The Sacred Roles of Fathers and Mothers

To share more ideas about how mothers can nurture their children, have participants turn to pages 45–47 in the Marriage and Family Relations Participant’s Study Guide. Ask them to look for President Ezra Taft Benson’s 10 suggestions on what mothers can do to spend effective time with their children. As participants find these suggestions, list them on the chalkboard as shown below. Discuss the benefits of following each of the suggestions.


1. Be at the crossroads.

6. Be together at mealtimes.


2. Be a real friend.

7. Read scriptures daily.


3. Read to your children.

8. Do things as a family.


4. Pray with your children.

9. Teach your children.


5. Have weekly home evenings.

10. Truly love your children.



Point out that latter-day prophets have emphasized the importance of mothers staying home with their children rather than entering the workplace.

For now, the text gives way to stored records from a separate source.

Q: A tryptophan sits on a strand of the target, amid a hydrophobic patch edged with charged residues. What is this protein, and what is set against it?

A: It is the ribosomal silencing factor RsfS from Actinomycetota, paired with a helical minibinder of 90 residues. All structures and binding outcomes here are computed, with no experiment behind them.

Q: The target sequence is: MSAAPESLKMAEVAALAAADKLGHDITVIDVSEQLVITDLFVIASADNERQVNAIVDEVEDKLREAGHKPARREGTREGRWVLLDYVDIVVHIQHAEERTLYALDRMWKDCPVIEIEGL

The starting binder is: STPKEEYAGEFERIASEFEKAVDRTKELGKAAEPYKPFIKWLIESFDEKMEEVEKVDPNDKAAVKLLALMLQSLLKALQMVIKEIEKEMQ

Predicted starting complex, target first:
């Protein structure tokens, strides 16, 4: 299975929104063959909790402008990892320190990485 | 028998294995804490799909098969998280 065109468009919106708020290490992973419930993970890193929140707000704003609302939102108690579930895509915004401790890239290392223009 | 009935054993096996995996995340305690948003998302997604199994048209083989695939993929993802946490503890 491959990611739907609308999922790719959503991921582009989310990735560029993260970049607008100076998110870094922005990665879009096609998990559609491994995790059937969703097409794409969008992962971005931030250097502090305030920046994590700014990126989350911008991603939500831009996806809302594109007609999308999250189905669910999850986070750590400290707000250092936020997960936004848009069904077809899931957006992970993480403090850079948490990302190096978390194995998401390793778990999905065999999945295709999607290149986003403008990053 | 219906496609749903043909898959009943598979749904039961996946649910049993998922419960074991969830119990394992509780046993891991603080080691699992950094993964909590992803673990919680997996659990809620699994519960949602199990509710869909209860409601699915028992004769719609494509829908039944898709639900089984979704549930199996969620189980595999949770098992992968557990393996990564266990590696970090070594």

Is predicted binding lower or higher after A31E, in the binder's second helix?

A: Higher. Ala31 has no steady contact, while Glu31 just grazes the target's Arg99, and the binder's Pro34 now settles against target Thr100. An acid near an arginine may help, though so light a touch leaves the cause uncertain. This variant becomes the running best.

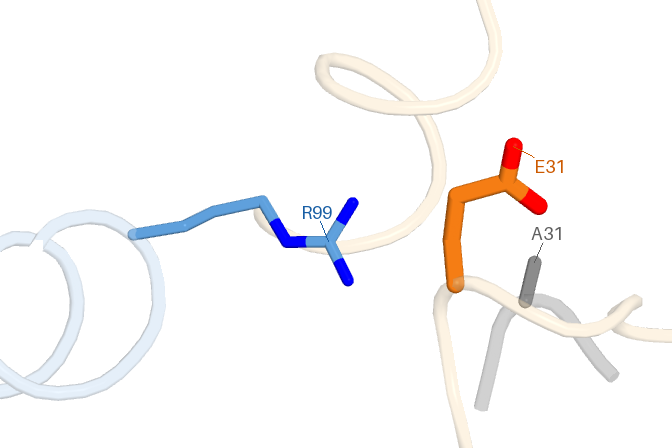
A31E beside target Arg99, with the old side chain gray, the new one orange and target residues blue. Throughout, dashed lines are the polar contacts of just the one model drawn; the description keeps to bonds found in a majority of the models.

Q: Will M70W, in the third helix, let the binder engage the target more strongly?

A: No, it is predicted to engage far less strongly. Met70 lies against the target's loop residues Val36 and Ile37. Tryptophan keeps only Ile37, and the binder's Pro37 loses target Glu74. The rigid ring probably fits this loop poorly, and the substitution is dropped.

Share the following statement by President Gordon B. Hinckley, the 15th President of the Church:

“There are some women (it has become very many, in fact) who have to work to provide for the needs of their families. To you I say, do the very best you can. I hope that if you are employed full-time you are doing it to ensure that basic needs are met and not simply to indulge a taste for an elaborate home, fancy cars, and other luxuries. The greatest job that any mother will ever do will be in nurturing, teaching, lifting, encouraging, and rearing her children in righteousness and truth. None other can adequately take her place” (in Conference Report, Oct. 1996, 93; or Ensign, Nov. 1996, 69).

As you conclude this section of the lesson, share one or both of the following statements:

While serving as First Counselor in the First Presidency, President Gordon B. Hinckley said: “I remind mothers everywhere of the sanctity of your calling. No other can adequately take your place. No responsibility is greater, no obligation more binding than that you rear in love and peace and integrity those whom you have brought into the world” (in Conference Report, Oct. 1993, 79; or Ensign, Nov. 1993, 60).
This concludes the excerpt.